Secara umum, tahun kabisat bisa dimaknai sebagai tahun yang bisa dibagi dengan angka empat. Keunikan tahun kabisat ini ternyata sudah ada sejak ribuan tahun lalu pada zaman Julius Caesar yang memimpin Kekaisaran Romawi. Dari data yang dihimpun merdeka.com, penentuan tahun kabisat ini bermula dari kebingungan soal penanggalan yang tidak tepat di mana bumi membutuhkan waktu yang tidak tepat 365 hari untuk mengelilingi matahari. Sebenarnya, bumi butuh waktu 365-seperempat hari. Pada saat itu, Julius Caesar meminta seorang ahli perbintangan, Sosigenes untuk membuat penanggalan yang benar dan tetap. Setelah ditelusuri, ternyata satu tahun di bumi berjumlah 365,25 hari. Agar lebih mudah, Sosigenes menggenapkannya menjadi 365 hari. Lalu kemana lagi sisanya?

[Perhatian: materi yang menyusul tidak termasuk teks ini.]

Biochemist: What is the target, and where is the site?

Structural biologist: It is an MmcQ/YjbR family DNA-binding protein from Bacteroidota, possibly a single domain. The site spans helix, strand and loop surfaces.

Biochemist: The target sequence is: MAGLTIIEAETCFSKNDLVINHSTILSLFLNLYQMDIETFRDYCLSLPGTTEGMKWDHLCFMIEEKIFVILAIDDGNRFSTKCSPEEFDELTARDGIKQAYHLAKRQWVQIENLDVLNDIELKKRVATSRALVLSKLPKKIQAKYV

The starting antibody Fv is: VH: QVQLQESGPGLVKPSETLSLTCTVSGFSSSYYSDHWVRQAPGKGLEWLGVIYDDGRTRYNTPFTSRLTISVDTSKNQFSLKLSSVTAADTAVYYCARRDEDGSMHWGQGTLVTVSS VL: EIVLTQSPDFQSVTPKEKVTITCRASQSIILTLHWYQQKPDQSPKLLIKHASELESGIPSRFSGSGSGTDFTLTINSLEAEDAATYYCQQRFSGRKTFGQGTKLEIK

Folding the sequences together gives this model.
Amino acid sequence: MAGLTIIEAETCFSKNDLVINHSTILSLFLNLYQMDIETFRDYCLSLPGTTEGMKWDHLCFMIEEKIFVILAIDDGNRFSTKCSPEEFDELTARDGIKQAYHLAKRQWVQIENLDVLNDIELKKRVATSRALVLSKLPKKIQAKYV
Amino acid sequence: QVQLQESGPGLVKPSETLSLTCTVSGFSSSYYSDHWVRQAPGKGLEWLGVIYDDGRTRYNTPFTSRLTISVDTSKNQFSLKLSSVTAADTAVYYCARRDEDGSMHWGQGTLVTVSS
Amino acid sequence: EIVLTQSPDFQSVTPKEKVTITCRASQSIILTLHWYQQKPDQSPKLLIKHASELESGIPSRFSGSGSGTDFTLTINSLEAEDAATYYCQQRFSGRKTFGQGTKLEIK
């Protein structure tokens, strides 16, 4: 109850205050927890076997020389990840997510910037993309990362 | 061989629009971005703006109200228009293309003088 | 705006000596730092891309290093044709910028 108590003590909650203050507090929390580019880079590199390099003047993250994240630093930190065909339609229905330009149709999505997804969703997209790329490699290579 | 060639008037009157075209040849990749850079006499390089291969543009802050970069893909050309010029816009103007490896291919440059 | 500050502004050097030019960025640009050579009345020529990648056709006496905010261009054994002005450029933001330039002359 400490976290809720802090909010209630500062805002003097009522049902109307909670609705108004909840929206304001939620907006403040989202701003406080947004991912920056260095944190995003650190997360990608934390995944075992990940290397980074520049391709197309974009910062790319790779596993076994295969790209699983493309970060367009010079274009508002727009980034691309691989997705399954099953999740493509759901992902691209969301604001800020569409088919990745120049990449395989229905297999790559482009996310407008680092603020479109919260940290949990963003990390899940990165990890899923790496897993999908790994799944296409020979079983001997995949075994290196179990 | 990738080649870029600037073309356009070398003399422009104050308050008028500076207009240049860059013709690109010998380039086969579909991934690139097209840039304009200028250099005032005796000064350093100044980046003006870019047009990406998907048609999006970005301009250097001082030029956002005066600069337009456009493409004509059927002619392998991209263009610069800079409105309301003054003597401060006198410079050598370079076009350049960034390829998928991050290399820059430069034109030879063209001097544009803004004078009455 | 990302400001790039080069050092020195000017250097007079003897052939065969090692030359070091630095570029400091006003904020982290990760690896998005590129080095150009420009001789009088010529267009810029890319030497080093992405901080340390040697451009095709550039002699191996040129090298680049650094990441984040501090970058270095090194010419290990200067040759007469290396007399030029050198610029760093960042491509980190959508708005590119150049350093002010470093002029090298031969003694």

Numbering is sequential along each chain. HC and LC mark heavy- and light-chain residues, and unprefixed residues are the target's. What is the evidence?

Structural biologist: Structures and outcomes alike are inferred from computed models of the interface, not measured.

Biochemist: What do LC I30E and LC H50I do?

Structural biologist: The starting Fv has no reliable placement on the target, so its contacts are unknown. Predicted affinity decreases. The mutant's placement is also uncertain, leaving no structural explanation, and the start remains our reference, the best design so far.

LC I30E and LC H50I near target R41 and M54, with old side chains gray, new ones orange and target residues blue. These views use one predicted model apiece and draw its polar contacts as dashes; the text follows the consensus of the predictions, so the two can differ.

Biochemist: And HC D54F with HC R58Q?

Sosigenes menggabungnya menjadi 1 hari setiap empat tahun sekali. Nah, itulah yang disebut tahun kabisat. Bulan Februari terpilih sebagai bulan untuk tahun kabisat dikarenakan jumlah harinya yang paling sedikit setiap tahunnya. Selain itu Februari juga ternyata menjadi bulan terakhir karena King Numa Pompilius menambahkan bulan Januari dan Februari untuk melengkapi 10 bulan yang sudah ada sebelumnya demi ‘memperbaiki’ jumlah hari yang ada setahun. Karena Februari bulan terakhir, maka ini adalah sasaran empuk untuk mengambil sehari dari jumlah hari yang dimilikinya.

Dalam perkembangannya, penyesuaian kriteria kalender kabisat pun juga diperbaiki. Setelah dipakai selama 1500 tahun, penanggalan ini kembali menimbulkan masalah. Pasalnya, setelah 1500 tahun, kesalahan penghitungan ini jadi selisih 10 hari, menurut perhitungan dokter Aloysius Lilius, astronomer Italia abad ke-16.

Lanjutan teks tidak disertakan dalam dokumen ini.